### EXERCISE DESCRIPTION
What lines of the material below include the string "pose"? Copy all of them.

### INFORMATION

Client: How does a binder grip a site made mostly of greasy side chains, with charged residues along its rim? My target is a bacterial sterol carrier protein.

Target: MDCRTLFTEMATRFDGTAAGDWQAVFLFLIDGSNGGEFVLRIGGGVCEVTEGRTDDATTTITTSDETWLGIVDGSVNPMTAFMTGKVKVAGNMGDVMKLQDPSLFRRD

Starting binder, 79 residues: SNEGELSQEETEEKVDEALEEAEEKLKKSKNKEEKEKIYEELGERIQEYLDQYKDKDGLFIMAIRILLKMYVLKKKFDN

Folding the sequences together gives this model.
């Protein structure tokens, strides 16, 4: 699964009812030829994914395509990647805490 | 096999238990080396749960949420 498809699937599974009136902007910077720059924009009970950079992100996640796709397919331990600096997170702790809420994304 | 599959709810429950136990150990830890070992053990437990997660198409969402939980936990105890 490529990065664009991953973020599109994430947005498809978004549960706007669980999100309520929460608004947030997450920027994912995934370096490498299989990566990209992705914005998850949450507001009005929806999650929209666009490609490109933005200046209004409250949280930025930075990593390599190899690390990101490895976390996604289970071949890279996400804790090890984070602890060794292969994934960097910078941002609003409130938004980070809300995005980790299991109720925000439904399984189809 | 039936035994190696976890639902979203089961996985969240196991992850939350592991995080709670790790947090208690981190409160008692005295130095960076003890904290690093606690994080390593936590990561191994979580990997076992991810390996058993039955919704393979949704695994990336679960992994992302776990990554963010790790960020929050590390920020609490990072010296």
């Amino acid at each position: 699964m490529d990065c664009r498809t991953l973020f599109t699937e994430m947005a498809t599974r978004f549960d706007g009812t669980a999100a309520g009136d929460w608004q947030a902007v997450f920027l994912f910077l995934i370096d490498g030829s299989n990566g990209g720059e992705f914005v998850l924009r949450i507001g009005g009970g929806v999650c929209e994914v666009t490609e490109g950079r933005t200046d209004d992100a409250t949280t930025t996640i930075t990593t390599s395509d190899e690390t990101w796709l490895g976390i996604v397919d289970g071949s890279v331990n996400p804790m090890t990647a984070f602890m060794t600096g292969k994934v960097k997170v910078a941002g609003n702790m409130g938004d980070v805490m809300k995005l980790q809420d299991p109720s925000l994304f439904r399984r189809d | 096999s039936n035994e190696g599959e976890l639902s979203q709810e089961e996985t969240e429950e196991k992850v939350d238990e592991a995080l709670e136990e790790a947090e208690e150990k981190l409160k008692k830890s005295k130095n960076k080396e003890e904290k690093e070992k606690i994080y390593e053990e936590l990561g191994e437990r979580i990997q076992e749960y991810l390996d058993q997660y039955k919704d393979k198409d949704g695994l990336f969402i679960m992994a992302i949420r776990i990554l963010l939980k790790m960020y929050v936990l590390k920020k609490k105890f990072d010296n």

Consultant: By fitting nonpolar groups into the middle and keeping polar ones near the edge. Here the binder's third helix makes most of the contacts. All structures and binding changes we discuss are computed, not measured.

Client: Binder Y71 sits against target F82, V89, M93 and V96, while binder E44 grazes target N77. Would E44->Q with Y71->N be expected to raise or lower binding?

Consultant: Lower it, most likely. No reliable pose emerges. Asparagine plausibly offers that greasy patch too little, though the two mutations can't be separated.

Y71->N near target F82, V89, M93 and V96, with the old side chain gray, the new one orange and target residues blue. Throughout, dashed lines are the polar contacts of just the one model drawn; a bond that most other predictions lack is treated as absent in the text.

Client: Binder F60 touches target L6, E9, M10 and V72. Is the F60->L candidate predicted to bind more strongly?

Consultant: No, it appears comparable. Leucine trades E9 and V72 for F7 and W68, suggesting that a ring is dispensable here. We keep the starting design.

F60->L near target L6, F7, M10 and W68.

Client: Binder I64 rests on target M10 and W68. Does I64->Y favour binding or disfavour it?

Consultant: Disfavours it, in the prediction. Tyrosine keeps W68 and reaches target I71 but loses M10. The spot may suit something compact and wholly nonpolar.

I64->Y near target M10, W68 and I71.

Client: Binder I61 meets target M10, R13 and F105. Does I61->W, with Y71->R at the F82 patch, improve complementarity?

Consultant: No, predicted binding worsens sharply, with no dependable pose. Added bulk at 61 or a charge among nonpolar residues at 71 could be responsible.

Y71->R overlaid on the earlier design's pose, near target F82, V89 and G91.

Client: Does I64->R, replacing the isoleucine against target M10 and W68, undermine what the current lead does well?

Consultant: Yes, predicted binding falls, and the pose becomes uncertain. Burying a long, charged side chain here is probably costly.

### OUTPUT FOR THIS TASK
Consultant: Lower it, most likely. No reliable pose emerges. Asparagine plausibly offers that greasy patch too little, though the two mutations can't be separated.
Consultant: No, predicted binding worsens sharply, with no dependable pose. Added bulk at 61 or a charge among nonpolar residues at 71 could be responsible.
Y71->R overlaid on the earlier design's pose, near target F82, V89 and G91.
Consultant: Yes, predicted binding falls, and the pose becomes uncertain. Burying a long, charged side chain here is probably costly.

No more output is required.